(ENTRIES SHOWN Opens)
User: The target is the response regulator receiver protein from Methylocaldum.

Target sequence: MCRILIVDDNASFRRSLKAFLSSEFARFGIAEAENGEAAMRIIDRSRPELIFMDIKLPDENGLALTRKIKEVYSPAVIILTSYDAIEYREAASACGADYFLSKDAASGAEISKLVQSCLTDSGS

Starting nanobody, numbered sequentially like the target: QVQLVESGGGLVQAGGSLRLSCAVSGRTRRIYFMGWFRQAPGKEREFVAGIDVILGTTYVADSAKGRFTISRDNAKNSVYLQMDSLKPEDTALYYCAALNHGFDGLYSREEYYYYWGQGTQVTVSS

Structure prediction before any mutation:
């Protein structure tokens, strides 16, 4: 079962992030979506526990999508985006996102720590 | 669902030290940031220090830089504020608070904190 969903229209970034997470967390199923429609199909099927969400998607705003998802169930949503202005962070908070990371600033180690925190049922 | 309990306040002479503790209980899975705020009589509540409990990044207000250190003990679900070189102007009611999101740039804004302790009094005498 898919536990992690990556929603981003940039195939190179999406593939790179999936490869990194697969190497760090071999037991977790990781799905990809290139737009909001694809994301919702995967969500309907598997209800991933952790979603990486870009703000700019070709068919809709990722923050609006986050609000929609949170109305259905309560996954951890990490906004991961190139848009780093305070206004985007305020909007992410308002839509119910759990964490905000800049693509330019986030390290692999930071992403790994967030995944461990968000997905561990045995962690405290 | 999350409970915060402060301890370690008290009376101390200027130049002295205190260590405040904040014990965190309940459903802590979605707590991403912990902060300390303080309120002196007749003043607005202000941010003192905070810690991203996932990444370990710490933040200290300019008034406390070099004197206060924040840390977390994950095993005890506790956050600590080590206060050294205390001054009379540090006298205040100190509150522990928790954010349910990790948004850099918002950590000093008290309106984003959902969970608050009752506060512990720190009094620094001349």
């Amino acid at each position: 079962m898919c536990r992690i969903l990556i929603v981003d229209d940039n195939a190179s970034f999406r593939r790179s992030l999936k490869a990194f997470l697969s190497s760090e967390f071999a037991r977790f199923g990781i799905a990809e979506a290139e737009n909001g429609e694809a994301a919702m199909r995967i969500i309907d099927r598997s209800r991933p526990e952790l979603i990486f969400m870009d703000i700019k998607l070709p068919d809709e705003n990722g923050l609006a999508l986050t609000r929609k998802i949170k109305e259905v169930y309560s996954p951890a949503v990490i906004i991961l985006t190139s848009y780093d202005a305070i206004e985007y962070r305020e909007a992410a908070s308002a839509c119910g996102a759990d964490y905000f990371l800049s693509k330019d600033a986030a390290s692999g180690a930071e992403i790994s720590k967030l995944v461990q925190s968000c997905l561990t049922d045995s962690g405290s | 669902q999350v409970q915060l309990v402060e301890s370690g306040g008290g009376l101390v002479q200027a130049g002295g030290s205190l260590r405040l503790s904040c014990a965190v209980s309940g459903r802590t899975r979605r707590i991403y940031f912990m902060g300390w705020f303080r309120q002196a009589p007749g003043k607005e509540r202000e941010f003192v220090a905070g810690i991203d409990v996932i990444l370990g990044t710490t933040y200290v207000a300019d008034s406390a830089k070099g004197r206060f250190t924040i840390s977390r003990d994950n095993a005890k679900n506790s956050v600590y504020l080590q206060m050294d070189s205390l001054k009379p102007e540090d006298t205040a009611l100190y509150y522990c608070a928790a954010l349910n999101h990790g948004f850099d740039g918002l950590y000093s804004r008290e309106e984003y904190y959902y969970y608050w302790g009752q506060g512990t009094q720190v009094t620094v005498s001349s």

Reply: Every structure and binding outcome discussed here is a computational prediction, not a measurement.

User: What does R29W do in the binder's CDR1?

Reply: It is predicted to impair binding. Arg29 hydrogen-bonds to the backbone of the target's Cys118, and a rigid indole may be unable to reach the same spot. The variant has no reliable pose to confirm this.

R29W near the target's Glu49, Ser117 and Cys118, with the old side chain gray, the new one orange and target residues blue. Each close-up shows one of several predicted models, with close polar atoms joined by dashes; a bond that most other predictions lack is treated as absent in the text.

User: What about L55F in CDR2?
(ENTRIES SHOWN Closes)
▸ YOUR GOAL: From the line containing "R29W near the" down to the end of the listing above, return each line exactly as it appears and nothing more.

▸ TASK OUTPUT:
R29W near the target's Glu49, Ser117 and Cys118, with the old side chain gray, the new one orange and target residues blue. Each close-up shows one of several predicted models, with close polar atoms joined by dashes; a bond that most other predictions lack is treated as absent in the text.

User: What about L55F in CDR2?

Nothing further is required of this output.